Le plus récemment arrivé est Kapok, un colosse à la musculature telle qu'il pourrait sans doute briser en deux quelqu'un sans grande difficulté. Il semble pourtant calme et posé, c'est rassurant de le savoir à nos cotés. J'ai beau savoir que chez les Daeva la puissance n'est que peu liée au physique, une partie de moi est encore trop humaine pour en faire abstraction.
Apparences, taille, puissance... que de jugements trompeurs. Qui aurait cru par exemple que la petite Saya était une Daeva expérimentée ? Pas plus haute que trois pommes, fascinée par les sucreries et autre gaminerie de son âge, ou tout du moins de l'âge qu'elle parait, elle complète un groupe aussi hétéroclite qu'improbable. Elle apporte en tout cas une dose de fraicheur et de spontanéité qui fait sourire même les plus blasés.
Aran lui est plus discret, ce clerc arrivé il y a peu semble avoir bien vécu et chercher ici un peu de sérénité.

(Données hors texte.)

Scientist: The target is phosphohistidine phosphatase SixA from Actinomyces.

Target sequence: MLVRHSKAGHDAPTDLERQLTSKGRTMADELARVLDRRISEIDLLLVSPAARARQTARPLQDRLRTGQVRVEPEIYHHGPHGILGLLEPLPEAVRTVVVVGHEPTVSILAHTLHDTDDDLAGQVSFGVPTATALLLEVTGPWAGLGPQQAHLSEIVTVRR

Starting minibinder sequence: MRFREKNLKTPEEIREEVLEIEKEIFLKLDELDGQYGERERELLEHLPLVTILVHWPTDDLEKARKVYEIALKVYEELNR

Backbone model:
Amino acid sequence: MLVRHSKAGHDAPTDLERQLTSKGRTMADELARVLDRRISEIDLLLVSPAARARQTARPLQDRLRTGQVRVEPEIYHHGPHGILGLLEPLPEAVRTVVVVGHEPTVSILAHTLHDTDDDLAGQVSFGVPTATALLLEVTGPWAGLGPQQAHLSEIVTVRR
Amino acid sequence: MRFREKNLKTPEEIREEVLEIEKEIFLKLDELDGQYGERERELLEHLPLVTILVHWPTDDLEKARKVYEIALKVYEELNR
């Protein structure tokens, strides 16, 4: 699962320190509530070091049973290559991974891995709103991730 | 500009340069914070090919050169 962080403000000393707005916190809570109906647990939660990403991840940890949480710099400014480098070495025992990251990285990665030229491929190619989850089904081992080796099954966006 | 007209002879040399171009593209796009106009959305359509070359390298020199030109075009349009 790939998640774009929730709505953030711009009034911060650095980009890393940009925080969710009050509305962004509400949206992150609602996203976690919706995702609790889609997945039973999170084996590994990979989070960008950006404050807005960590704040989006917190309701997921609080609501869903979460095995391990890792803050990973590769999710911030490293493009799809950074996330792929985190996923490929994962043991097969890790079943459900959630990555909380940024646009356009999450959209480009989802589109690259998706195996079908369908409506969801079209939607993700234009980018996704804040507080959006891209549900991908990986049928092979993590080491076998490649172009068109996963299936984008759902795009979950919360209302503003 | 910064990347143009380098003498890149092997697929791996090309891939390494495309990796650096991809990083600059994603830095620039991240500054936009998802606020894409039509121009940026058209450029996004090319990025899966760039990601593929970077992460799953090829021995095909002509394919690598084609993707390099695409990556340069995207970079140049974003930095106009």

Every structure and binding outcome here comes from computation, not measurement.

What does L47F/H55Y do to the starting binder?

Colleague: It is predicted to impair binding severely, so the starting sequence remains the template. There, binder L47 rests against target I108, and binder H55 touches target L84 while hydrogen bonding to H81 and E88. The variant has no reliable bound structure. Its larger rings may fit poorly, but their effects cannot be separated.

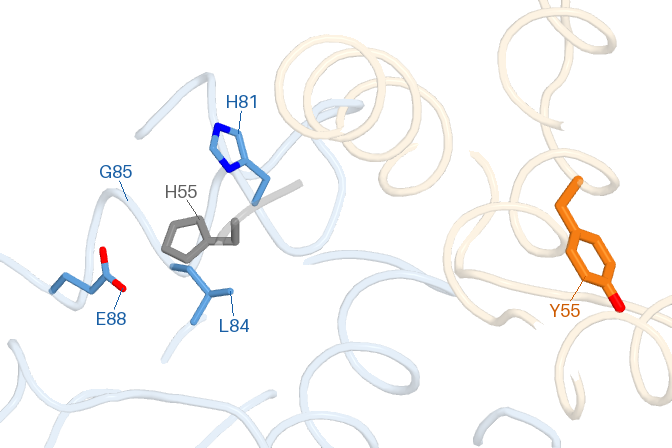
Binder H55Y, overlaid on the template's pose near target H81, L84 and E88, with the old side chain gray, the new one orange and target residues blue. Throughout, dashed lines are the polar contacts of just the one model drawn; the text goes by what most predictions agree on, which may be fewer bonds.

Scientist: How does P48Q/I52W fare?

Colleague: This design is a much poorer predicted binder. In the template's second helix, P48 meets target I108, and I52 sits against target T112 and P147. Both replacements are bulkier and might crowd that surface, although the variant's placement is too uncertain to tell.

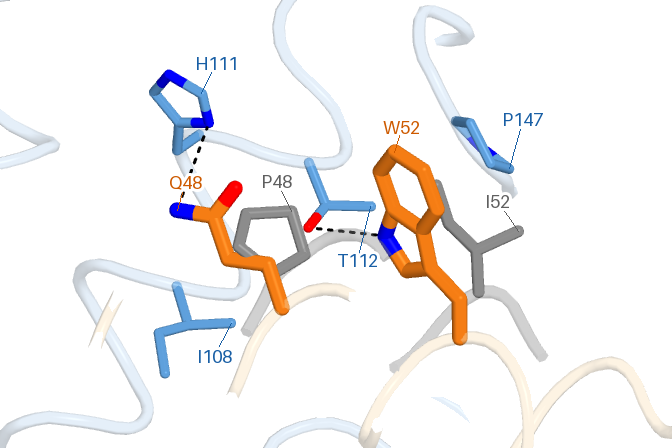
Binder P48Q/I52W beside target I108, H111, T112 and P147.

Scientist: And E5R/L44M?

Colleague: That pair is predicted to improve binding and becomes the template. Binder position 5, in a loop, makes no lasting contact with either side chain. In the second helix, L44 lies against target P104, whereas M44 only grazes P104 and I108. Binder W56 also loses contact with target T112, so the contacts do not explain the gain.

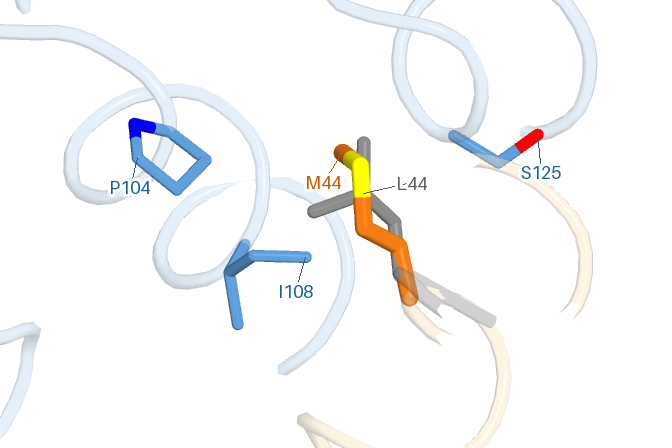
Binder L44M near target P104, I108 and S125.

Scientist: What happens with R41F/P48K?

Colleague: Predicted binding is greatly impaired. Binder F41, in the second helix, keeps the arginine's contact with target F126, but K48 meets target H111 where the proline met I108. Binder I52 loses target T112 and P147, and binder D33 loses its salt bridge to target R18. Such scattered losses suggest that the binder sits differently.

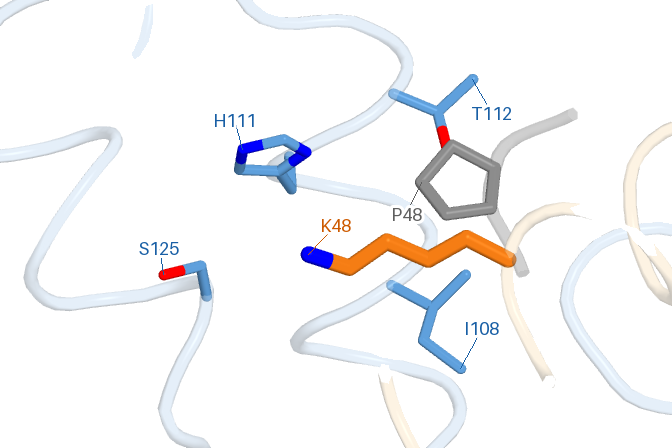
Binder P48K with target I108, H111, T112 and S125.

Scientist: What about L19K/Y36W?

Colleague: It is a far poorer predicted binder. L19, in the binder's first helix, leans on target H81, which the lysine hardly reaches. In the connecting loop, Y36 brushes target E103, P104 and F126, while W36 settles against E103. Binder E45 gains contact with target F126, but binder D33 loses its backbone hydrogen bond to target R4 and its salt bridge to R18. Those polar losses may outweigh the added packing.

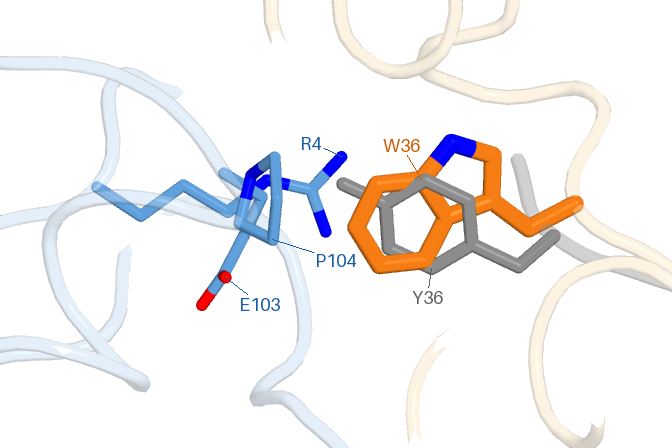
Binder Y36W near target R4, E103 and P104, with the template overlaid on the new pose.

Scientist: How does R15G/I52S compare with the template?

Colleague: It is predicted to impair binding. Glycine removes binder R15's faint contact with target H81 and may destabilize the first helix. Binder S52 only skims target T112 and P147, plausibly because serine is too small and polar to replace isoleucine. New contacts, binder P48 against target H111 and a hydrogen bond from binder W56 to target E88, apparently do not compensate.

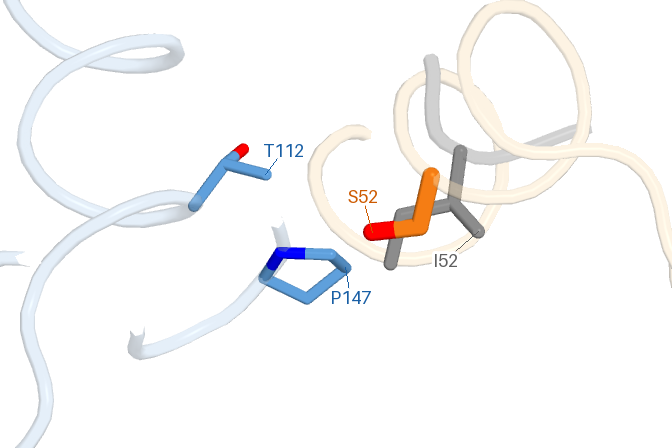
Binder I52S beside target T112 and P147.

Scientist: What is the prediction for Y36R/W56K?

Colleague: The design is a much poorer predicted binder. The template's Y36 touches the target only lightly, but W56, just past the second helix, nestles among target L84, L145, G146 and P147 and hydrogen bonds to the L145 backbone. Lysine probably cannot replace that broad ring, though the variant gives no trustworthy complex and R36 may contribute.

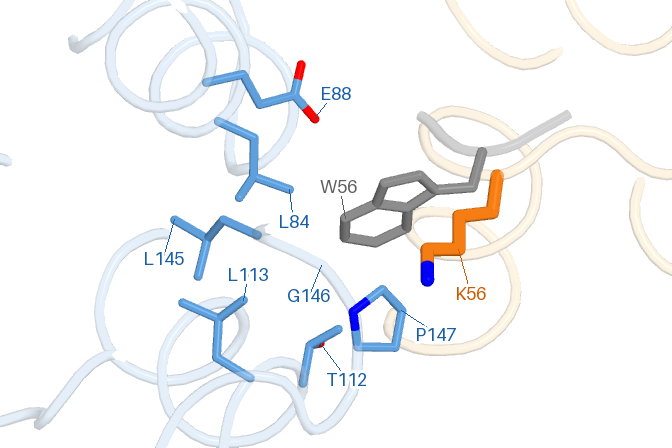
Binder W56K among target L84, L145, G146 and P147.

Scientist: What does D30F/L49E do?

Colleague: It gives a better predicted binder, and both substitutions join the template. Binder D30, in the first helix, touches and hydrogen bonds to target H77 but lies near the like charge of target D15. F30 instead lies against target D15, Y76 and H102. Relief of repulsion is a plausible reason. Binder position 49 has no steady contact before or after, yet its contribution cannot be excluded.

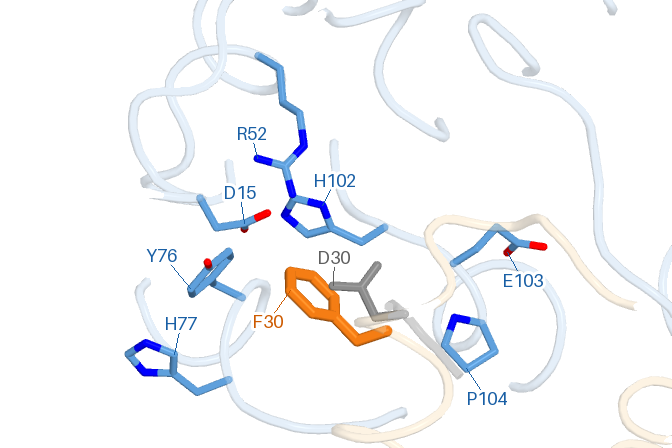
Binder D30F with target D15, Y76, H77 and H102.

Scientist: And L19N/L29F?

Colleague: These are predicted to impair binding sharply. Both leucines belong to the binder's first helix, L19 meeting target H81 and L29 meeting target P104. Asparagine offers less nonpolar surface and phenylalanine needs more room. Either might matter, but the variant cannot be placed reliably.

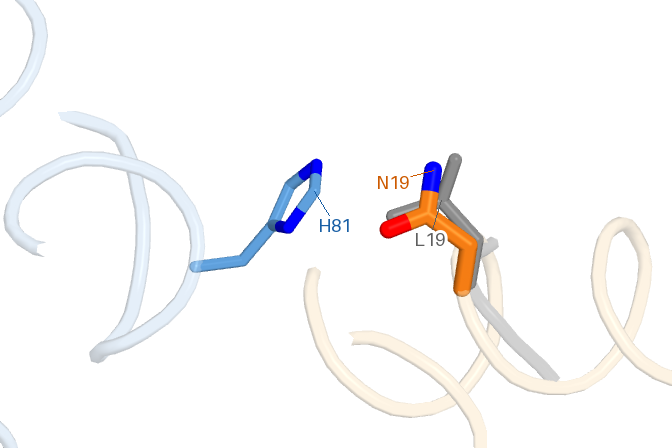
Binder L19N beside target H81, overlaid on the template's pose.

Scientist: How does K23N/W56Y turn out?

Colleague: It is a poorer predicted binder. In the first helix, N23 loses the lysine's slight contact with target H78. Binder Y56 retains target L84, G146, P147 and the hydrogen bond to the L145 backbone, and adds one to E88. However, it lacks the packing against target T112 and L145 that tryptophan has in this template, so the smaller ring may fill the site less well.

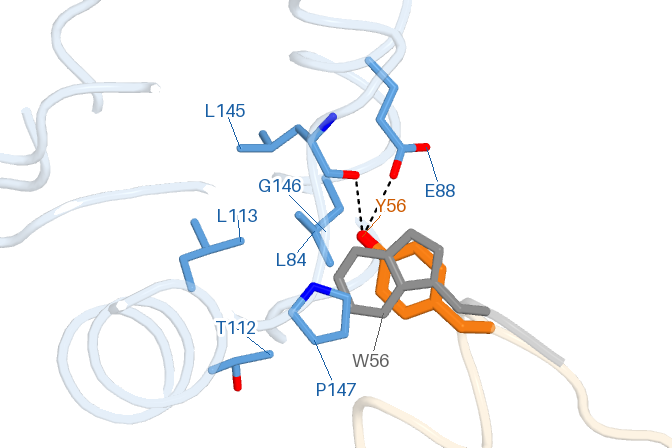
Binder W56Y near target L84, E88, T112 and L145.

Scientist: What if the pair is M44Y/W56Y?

Parlant rarement pour ne rien dire, sa maitrise de l'aether pour soigner est assurément un atout sans prix.
J'imagine qu'il me faut aussi parler de moi. Surnommée la flutiste, la musicienne, ou la poète, j'ai laissé le Destin me mener jusqu'ici. J'essaie, à ma manière, de soulager les esprits et les corps des lassitudes présentes et passées. Il est trop tentant de parler de soi dans un ouvrage qu'on destine à la postérité, aussi n'en ajouterais je pas plus.
Non dénuée de talent elle aussi pour les arts, notamment pour le chant, Synae semble avoir longtemps souffert d'un teint trop pale dans un monde trop sombre. Réminiscence de ce que nous fument jadis, cette couleur rappelle trop de nos jours celle des Elyséens. Ici pourtant nul jugement, car tous portons les stigmates du passé, récent ou lointain, et nous avons j'espère appris à respecter les autres pour nous respecter nous même.
Enfin le tableau ne serait pas complet sans notre grande oratrice, Clotho, pour qui les mots sont des armes et les mondanités des batailles. Il y a des combats que les armes seules ne peuvent résoudre.
Bien sur il y aurait encore tant de chose à écrire pour présenter notre Cohorte. En dehors des sibyllins que nous sommes, il y a sur l'ile quelques personnes, sans parler de l'équipage du Carabin Noir, le bateau qui dessert l'ile, et il faut ajouter à cela les animaux, les lieux... Mais toute chose a son heure, et pour le moment du moins je te laisserai, lecteur, sur ta faim. Ces annales seront continuées par tout un chacun, car c'est de notre diversité que nous tirons la force. Nul doute cependant que j'y reprendrai la plume, un jour, ou demain.